:: SUPPLIED DATA ::
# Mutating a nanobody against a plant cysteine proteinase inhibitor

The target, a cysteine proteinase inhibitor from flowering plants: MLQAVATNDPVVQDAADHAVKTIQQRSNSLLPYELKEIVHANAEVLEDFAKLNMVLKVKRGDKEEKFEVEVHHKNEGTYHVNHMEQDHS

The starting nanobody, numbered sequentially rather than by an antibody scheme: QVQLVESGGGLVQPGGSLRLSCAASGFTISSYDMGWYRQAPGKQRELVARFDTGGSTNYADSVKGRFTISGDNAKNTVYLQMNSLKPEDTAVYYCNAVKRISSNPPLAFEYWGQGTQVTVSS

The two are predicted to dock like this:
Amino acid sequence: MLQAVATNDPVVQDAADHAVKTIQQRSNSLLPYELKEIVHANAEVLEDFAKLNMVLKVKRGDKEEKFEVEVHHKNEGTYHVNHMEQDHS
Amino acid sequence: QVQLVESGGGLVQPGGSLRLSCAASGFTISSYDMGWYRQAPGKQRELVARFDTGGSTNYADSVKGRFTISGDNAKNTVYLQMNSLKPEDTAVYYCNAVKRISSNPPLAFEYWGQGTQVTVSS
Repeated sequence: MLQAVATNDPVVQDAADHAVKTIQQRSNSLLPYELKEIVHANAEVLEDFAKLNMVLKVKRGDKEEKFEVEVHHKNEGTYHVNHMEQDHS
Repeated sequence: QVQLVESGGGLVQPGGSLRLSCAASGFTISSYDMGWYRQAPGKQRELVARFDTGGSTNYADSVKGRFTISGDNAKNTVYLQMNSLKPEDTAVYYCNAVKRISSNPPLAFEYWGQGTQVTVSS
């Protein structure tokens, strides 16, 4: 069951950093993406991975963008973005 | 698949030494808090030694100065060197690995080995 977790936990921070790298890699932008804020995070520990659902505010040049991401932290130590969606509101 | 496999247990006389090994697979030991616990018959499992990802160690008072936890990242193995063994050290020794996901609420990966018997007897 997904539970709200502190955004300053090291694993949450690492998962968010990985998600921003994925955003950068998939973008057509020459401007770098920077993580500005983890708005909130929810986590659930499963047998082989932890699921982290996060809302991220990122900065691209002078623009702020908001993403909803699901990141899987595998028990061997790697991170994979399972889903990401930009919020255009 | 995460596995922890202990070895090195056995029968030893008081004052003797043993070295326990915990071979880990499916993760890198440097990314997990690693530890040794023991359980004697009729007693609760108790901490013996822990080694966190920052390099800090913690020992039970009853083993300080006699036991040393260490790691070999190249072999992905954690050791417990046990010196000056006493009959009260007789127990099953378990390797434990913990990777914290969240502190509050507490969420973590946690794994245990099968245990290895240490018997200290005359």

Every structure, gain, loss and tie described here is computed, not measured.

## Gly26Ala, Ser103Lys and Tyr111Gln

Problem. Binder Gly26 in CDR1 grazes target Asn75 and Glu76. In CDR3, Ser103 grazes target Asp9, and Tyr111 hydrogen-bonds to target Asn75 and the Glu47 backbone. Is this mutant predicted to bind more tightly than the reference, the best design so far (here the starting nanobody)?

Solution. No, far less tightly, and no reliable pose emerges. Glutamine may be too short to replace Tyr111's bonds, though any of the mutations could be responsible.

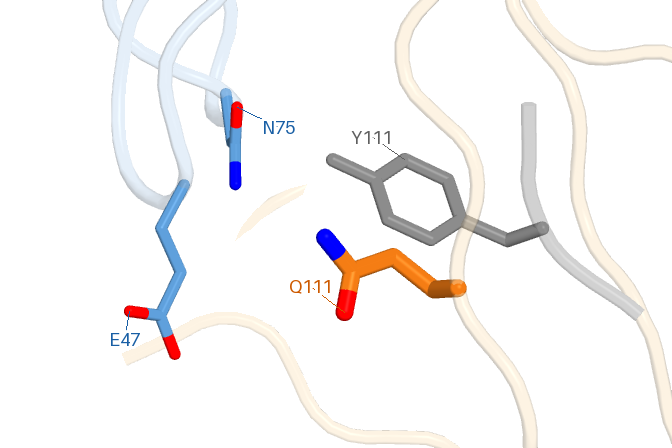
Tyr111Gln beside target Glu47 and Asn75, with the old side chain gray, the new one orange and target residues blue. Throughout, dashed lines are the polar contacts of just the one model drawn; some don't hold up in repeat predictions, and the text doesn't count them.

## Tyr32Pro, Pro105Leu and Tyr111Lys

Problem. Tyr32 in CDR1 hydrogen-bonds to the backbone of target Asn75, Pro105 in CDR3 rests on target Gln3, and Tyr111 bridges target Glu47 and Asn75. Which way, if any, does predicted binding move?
:::
→ PROMPT: Take the lines from the one containing "## Tyr32Pro, Pro105Leu and Tyr111Lys" through the final line of the entries above, and set them down exactly, with nothing added.

→ REPLY:
## Tyr32Pro, Pro105Leu and Tyr111Lys

Problem. Tyr32 in CDR1 hydrogen-bonds to the backbone of target Asn75, Pro105 in CDR3 rests on target Gln3, and Tyr111 bridges target Glu47 and Asn75. Which way, if any, does predicted binding move?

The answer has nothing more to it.